Material to process:
[Start of section]

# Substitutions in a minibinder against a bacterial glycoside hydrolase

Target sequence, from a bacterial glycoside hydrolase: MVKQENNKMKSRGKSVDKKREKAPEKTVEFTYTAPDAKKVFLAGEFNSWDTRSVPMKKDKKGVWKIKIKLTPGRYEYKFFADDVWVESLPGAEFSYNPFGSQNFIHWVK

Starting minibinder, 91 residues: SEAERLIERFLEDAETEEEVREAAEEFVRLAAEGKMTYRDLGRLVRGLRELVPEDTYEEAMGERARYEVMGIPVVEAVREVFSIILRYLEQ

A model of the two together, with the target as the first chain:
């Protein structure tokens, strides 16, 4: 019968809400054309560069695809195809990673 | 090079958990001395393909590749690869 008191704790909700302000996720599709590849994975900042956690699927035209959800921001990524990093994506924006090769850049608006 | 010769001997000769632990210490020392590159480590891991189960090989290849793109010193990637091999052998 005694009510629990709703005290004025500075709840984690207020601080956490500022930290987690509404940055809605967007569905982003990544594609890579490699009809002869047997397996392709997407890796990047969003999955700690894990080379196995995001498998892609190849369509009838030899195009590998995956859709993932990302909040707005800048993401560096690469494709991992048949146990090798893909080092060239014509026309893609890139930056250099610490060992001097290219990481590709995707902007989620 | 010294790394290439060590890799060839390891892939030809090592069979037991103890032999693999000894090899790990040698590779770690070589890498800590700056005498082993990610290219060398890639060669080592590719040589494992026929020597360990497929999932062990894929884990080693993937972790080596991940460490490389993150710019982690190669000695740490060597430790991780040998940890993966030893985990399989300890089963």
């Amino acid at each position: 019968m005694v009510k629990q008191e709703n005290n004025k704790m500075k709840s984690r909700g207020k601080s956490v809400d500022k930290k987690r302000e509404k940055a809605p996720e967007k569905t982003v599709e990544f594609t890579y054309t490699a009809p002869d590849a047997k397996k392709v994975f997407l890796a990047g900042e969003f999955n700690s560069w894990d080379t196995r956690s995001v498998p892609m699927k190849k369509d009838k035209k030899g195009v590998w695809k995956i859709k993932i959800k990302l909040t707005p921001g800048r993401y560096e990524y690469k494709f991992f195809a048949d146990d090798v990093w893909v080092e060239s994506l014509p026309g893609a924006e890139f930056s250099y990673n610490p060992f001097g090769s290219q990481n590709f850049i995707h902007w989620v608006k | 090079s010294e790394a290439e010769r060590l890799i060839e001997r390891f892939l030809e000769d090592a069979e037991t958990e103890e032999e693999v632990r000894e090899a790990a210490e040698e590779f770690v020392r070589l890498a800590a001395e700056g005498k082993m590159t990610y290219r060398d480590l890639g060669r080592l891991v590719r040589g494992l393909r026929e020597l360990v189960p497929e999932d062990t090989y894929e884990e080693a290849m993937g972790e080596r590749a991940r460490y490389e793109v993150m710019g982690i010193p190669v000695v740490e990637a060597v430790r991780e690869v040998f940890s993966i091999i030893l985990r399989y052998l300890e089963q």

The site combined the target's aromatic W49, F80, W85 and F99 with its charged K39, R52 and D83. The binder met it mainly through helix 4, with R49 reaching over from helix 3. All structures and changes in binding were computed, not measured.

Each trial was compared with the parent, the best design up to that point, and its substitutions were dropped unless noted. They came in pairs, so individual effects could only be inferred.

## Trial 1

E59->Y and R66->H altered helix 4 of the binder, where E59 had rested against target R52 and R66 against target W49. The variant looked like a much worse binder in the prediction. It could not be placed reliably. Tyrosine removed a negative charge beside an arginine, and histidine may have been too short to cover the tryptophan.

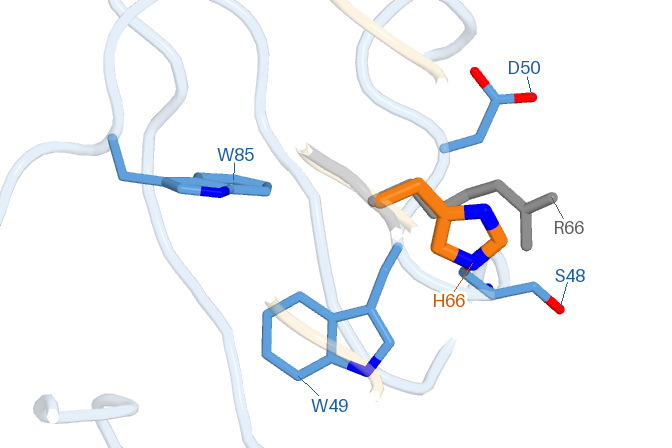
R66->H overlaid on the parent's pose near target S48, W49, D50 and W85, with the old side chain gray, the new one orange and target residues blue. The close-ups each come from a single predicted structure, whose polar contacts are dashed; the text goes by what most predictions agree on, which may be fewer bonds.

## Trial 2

[End of section]

Brief: All lines that contain the word "chain" must be copied from the records above.

Completed task:
A model of the two together, with the target as the first chain:
R66->H overlaid on the parent's pose near target S48, W49, D50 and W85, with the old side chain gray, the new one orange and target residues blue. The close-ups each come from a single predicted structure, whose polar contacts are dashed; the text goes by what most predictions agree on, which may be fewer bonds.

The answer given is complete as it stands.